Испытал странный порыв — поцеловать ребёнка. Детей же положено целовать на ночь? Уложил, одеяльце подоткнул, чмокнул в щёчку. У меня детей никогда не было, но какой-то архетипический паттерн работает.
Не стал. Мало ли какие тут обычаи? Одеяло подоткнул и ушёл.
Проведал пред сном Калидию. При свете второго фонарика у её постели сидят Алиана и мать. Выглядит моя пациентка получше, её состояние уже больше похоже на сон, чем на кому. И давление почти нормальное, и пульс, да и температура тоже. Ей бы ещё глюкозки зарядить, да нету.
— Ложись спать с ней, кровать широкая, — велел я матери. — Если что — сразу меня разбудишь, я в соседней комнате.
Та сразу улеглась — поверх одеяла и не раздеваясь.
— Ты тоже спать иди, — сказал я Альке. — Денёк тот ещё выдался.
— Да уж, — вздохнула она. — Не то слово.
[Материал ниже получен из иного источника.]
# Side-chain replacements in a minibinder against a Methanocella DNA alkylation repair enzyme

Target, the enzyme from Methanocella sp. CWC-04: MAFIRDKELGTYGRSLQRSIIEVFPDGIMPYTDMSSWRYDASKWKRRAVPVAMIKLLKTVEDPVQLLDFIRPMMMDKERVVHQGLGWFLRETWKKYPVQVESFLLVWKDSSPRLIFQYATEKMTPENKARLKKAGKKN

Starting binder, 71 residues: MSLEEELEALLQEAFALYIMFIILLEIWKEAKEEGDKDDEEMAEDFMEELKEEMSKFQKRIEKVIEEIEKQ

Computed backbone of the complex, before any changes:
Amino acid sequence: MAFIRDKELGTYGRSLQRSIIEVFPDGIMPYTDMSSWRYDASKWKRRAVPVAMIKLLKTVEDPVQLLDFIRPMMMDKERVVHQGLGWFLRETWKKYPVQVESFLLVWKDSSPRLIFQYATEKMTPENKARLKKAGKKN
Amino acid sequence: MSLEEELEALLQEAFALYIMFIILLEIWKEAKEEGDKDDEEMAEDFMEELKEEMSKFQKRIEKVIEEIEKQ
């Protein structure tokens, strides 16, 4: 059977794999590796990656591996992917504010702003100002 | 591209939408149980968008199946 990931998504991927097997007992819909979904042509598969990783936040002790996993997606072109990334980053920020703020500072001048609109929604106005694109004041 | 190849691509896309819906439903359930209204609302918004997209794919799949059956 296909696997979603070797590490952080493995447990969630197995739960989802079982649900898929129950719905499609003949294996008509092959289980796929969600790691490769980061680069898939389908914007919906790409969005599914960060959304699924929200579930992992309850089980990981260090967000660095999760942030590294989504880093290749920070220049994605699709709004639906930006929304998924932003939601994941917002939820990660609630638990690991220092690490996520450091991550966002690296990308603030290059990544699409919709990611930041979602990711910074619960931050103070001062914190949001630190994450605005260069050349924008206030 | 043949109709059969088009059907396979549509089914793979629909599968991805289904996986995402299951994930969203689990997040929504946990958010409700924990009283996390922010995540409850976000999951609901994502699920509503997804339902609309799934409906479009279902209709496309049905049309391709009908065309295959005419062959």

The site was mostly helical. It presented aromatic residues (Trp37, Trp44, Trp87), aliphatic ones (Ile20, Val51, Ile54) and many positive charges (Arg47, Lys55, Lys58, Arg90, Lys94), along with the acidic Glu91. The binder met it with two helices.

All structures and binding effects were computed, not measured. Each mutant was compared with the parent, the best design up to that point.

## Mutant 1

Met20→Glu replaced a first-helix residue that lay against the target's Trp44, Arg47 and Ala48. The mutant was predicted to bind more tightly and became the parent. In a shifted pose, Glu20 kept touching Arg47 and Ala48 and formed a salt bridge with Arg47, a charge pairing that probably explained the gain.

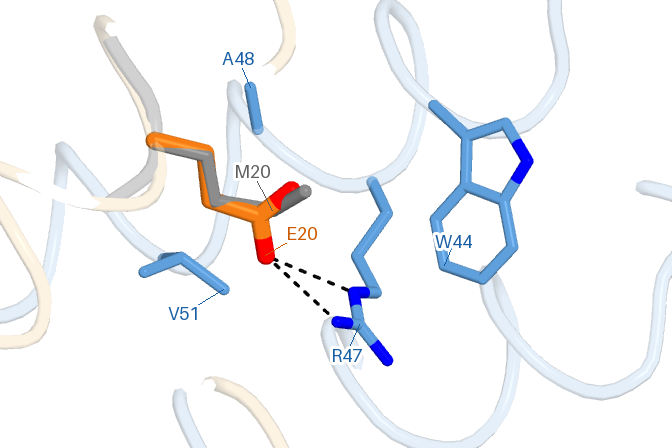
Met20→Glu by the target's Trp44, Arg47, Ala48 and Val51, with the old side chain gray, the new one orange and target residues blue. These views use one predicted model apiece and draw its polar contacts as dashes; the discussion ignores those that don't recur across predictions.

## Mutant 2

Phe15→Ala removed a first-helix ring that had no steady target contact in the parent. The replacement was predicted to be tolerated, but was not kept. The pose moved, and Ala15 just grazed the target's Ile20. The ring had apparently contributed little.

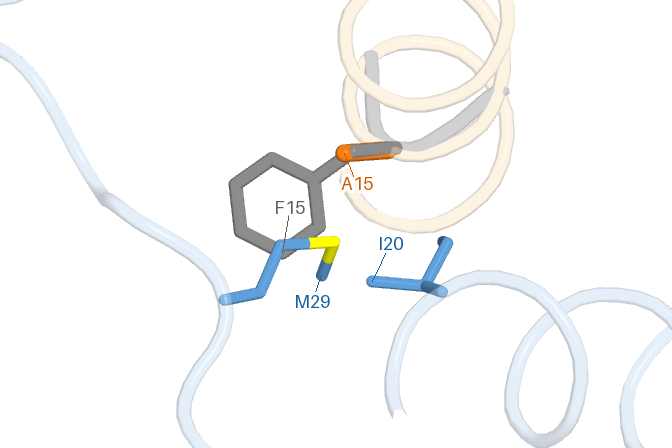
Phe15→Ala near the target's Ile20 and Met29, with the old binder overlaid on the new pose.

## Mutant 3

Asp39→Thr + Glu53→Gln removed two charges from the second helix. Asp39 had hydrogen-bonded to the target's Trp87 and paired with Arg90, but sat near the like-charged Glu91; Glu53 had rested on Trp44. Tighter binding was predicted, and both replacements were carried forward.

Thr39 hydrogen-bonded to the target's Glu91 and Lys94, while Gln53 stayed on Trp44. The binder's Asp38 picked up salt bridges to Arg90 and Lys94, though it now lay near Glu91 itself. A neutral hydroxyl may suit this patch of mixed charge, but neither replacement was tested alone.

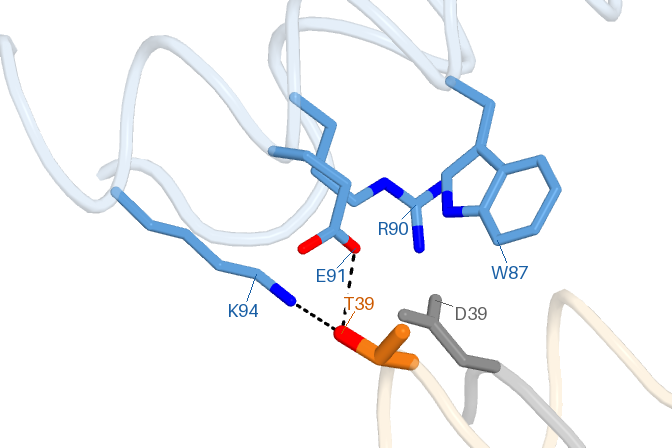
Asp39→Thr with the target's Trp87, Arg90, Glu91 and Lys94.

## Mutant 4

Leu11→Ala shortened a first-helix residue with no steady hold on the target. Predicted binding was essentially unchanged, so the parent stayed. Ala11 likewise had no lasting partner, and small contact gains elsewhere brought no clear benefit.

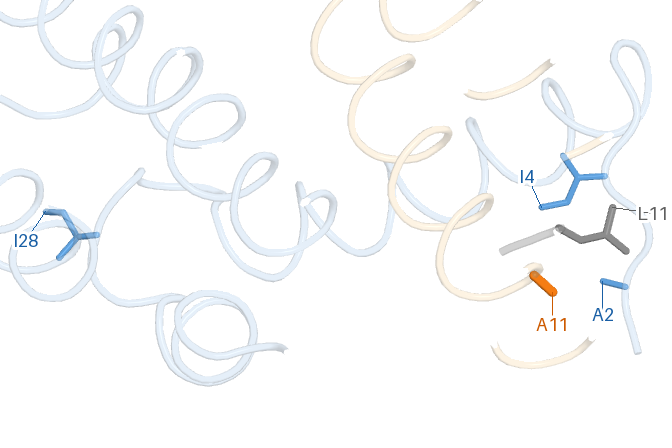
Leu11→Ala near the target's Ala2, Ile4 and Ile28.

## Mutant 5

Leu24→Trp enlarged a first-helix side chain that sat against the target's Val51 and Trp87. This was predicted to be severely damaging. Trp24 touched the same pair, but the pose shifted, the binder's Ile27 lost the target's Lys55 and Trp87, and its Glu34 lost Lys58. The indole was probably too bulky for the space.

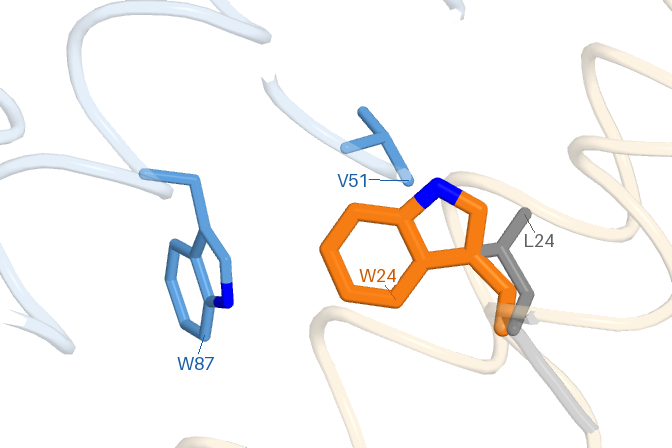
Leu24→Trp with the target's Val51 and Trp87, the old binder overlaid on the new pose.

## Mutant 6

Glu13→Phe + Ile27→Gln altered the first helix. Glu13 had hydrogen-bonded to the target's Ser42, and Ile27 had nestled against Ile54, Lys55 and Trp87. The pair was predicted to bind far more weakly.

А как вы… ну… теперь?
— Да уж как-нибудь. Не знаю. Не думал пока об этом.
И не хочу думать. У старости есть одно преимущество — она обычно не очень продолжительна.
Думал, не засну — но вырубился сразу. Видимо, старческая бессонница до меня ещё не добралась, — или усталость пересилила.